This always has been a very stressful time of year for NFL coaches. They send their teams out into the world for a month or so of early summer vacation, some down time between OTAs and training camp, and stay awake at night worrying about all the ways those young men can derail the upcoming season or their own careers.
It’s why every coach delivers an annual speech reminding the team about the perils and pitfalls that 20-something-year-old millionaires may encounter away from the auspices of the team structure, along with tips to avoid them.
Still, each year at least several of them oblige low expectations with increasingly creative ways of running afoul of the rules and laws of society, rules and laws of the NFL, or rules and laws of plain old common sense.
This year, though, there is a new headache for teams to stress about, a new addition to the litany of potential transgressions that must be addressed.
It also happens to be the very thing that is making the league richer by the second.
Gambling, the now-omnipresent partner of all college and professional sports, an industry so intertwined with the NFL that there are books inside stadiums, mobile apps in which live odds fluctuate throughout games, dueling commercials among the league’s three “official” gambling partners on every broadcast, and an upcoming Super Bowl in Las Vegas, has become another tool to draw fans to the game.
Now it is the fastest way for a player to find himself ousted from it.
Seven NFL players, at least one assistant coach (Jets receivers coach Miles Austin) and an undisclosed number of team employees have been found to have violated the league’s gambling policy in the five years since the Supreme Court struck down the federal ban on sports betting, essentially opening the door for gambling in states that wish to allow it. Thirty-three states, the District of Columbia and Puerto Rico have launched legal betting markets since. That doesn’t include the latest news this week that the league is investigating Colts cornerback Isaiah Rodgers for possibly betting on his own team last season. That, at least, represents a less defensible conflict that can undermine public faith in the outcomes of games if not the differences in points by which they are decided. Most of the other violations, though, if the perpetrators are to be believed, seem petty, are based on which WiFi network was being used, or have nothing to do with football itself.

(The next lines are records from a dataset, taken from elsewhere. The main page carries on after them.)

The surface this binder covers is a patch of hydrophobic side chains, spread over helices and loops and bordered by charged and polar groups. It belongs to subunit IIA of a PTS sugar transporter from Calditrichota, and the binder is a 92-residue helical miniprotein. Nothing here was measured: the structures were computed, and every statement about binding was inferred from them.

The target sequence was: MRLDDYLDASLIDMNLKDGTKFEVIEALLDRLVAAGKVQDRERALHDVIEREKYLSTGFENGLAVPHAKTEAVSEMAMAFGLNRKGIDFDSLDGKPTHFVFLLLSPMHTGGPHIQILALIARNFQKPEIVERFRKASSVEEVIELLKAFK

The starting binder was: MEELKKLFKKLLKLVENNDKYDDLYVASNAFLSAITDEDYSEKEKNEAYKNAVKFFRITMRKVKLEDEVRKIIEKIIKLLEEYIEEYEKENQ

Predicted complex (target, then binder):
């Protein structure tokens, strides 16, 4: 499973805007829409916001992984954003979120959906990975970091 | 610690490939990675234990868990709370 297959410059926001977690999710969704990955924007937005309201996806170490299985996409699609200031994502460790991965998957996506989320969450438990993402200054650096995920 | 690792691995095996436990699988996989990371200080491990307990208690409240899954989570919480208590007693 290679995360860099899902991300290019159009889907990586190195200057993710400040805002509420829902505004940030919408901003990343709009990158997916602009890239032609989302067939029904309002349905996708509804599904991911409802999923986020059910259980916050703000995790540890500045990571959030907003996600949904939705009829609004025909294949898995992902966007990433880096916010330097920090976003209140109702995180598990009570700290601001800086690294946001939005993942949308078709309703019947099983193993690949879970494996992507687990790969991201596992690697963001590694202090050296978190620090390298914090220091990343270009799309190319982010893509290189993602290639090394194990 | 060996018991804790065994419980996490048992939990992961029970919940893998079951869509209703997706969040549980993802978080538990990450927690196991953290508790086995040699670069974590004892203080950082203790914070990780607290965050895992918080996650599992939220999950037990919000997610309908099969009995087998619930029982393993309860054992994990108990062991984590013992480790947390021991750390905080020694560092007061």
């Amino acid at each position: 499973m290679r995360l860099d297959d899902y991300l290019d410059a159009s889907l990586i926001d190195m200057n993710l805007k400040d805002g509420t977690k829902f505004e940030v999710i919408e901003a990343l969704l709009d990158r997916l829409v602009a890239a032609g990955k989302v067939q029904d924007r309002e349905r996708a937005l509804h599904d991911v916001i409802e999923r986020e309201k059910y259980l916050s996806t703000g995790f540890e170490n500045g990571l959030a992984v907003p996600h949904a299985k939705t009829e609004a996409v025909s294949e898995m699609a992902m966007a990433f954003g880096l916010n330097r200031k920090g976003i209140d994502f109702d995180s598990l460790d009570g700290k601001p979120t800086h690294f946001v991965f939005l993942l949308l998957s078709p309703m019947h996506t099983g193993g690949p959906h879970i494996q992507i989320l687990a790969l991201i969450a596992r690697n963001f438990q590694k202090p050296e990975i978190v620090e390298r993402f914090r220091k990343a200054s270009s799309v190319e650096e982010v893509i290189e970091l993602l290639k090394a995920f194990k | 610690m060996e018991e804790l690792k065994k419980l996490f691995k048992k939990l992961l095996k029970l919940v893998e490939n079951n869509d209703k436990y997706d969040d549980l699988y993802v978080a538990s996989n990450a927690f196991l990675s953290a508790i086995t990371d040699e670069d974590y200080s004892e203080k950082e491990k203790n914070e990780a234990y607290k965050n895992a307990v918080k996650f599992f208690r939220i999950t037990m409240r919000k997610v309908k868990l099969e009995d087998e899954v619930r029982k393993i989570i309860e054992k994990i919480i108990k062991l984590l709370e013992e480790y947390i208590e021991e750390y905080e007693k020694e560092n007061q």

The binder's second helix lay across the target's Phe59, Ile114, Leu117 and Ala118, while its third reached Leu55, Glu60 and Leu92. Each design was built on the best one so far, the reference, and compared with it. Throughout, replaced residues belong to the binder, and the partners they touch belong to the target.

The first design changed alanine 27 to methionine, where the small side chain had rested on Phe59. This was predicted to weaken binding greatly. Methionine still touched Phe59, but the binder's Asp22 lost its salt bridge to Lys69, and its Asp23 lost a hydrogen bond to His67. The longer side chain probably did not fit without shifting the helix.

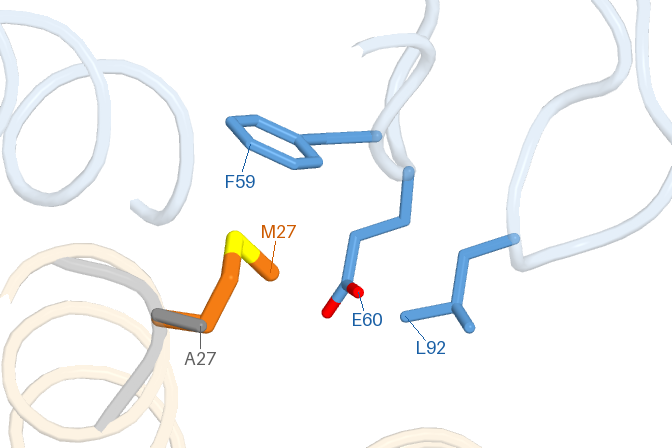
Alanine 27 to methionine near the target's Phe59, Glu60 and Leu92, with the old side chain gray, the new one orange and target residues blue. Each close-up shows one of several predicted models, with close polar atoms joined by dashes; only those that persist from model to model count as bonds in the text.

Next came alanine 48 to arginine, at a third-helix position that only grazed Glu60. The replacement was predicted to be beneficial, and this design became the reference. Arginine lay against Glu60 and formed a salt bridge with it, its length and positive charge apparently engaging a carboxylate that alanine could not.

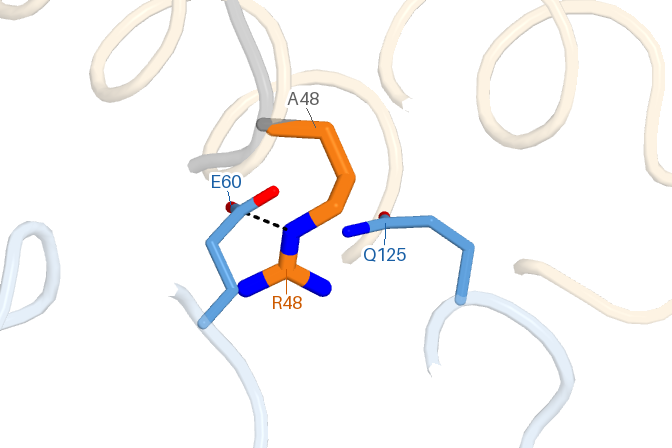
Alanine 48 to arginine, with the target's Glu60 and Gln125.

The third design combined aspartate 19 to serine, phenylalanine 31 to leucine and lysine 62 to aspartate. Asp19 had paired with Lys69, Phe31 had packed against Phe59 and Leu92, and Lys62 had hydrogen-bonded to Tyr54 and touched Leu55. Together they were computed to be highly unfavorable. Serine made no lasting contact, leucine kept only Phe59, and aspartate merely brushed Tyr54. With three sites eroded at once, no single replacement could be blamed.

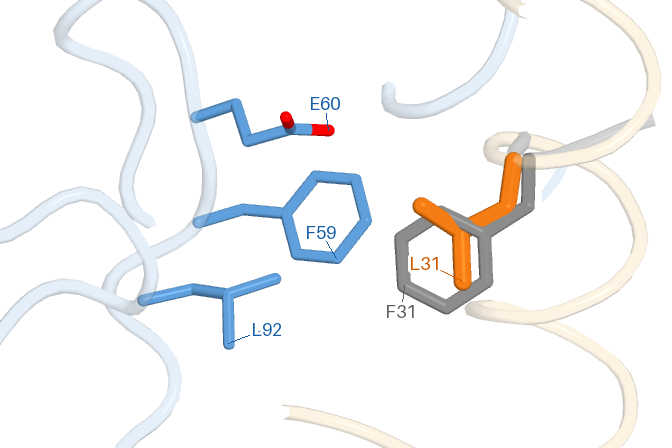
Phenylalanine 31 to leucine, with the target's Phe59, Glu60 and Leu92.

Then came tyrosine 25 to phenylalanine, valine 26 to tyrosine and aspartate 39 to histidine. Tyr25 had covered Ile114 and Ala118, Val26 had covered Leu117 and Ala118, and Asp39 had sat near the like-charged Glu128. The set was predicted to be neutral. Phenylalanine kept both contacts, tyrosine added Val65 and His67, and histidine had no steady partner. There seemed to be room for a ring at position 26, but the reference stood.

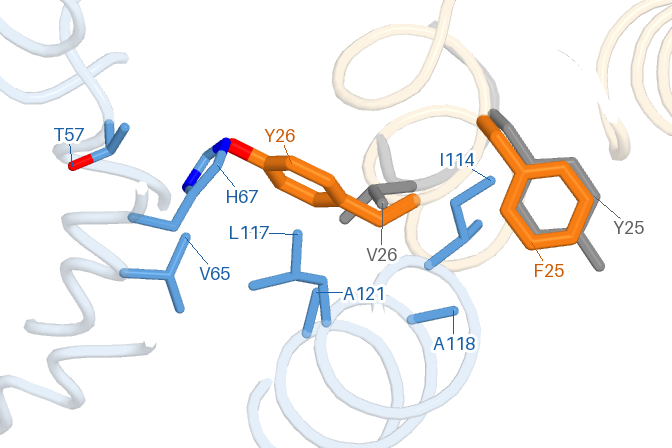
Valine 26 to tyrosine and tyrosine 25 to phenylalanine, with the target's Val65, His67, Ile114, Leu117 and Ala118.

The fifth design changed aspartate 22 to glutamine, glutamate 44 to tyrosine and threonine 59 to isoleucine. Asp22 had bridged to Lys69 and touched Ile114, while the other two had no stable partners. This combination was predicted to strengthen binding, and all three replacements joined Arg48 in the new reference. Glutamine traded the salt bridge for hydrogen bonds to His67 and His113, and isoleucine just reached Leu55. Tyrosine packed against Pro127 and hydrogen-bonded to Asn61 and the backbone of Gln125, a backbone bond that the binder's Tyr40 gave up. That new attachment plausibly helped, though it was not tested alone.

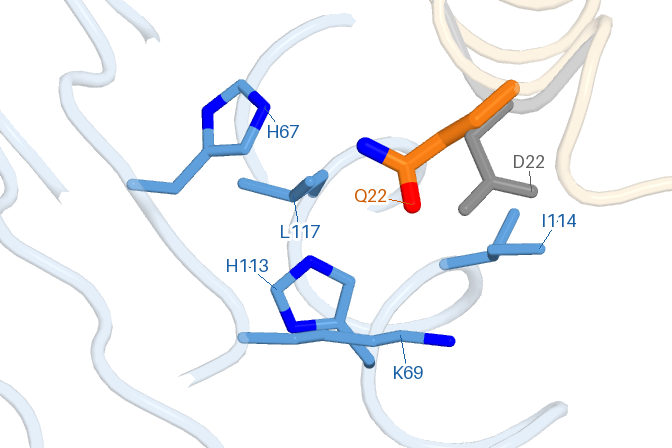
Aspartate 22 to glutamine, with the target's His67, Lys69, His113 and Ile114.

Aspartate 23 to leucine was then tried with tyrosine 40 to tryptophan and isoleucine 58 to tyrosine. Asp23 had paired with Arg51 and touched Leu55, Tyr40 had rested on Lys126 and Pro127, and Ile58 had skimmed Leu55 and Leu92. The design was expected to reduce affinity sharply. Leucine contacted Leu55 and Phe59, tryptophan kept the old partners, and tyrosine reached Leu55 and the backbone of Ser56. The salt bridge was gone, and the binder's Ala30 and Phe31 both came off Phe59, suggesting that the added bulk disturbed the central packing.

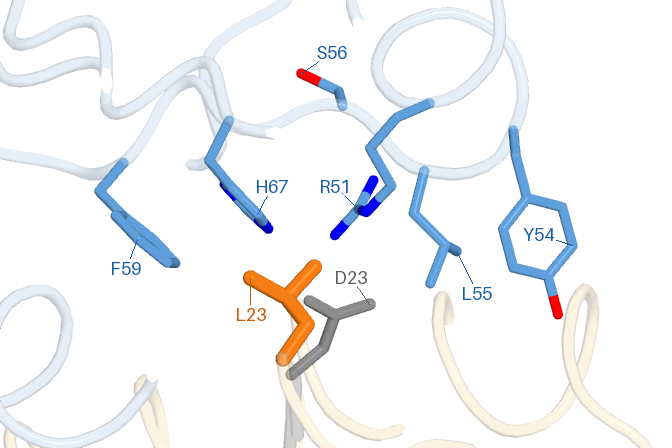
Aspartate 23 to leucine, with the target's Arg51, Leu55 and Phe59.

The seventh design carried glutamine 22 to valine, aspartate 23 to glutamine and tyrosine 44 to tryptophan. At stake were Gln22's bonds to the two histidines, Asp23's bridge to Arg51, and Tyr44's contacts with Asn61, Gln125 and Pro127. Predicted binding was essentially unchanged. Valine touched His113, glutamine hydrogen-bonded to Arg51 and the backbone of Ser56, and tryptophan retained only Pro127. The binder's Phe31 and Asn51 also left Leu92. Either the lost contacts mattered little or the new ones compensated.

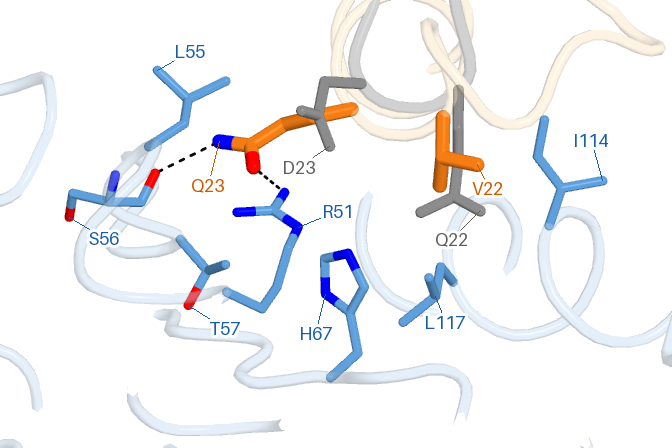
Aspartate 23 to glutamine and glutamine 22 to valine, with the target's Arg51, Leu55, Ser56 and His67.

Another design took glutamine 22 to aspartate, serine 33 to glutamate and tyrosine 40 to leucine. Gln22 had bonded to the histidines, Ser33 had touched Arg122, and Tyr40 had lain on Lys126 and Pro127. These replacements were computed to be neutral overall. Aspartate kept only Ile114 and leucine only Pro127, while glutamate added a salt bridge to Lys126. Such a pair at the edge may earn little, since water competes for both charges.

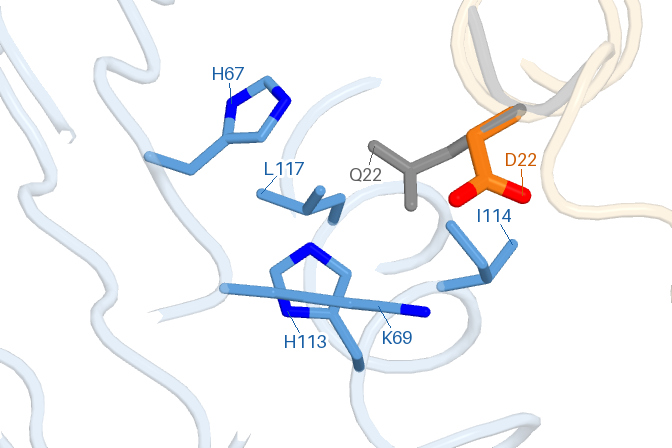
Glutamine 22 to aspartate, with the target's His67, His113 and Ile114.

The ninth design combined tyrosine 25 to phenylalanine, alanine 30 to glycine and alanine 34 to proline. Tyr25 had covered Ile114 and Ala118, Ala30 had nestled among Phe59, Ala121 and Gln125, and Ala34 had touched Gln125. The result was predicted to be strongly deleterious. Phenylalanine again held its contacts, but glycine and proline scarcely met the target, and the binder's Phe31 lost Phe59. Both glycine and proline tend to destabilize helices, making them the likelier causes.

Yet the league insists on putting the full weight of its disciplinary penchant behind each and every innocuous incident it uncovers.
The only way things could be more hypocritical is if one of the league’s official gambling sponsors were to post an over/under line on how many players will be suspended for gambling this upcoming season. Even that wouldn’t be surprising at this point.
It isn’t just coaches who are reminding players of the league’s stances, cockeyed though they are, on what was once taboo but is now sanctioned. A video that will be shown to everyone in the league this spring will reportedly include an introduction by none other than Tom Brady. Yes, the quarterback the league once suspended four games for “violating the NFL policy on the integrity of the game” is now the spokesman for its moral compass. Apparently they couldn’t get Peyton or Eli Manning to do the job between filming their spots for Caesars.
However ridiculous the rules are – and they are – they are the rules. Anyone who works for any employee knows there are actions that are prohibited. The easiest way to avoid a stern sentence from the shield in this case is to avoid gambling in all its available forms.
“It’s easy to gamble,” Jets linebacker C.J. Mosley said this week. “You just download an app. I’m not really a gambler so I don’t really have that problem. But you just have to be smarter, you have to deal with your surroundings, know the rules, and at the end of the day, really, just don’t gamble. If you don’t know what’s going on or know the exact rules, just don’t do it.”
That paradigm used to work well. There was a clear line that could not be crossed by anyone. Gambling equals bad. It was simple.
Things aren’t so simple any longer, and the old answers don’t work.
“Honestly, I’m just as surprised as everyone else when it pops on the ticker,” Mosley said of gambling-related news regarding players. “I’ve been in this league a long time and I don’t think I’ve heard of or seen this many suspensions from gambling. I don’t know. I hope they get the message now. But it’s not good at all. You just have to be smarter than that.”
The players do, sure. But the league has an obligation too. Moreso.
The NFL, a league that once prohibited players from attending fantasy football events, dove headfirst into gambling like Scrooge McDuck into his vault as soon as it became clear it could produce revenue. It bent whatever ethical high ground it had to accommodate profit, at least at the highest suit-wearing levels of the sport.
What it hasn’t done well enough is adjust how it addresses those who now live in a new world it helped create.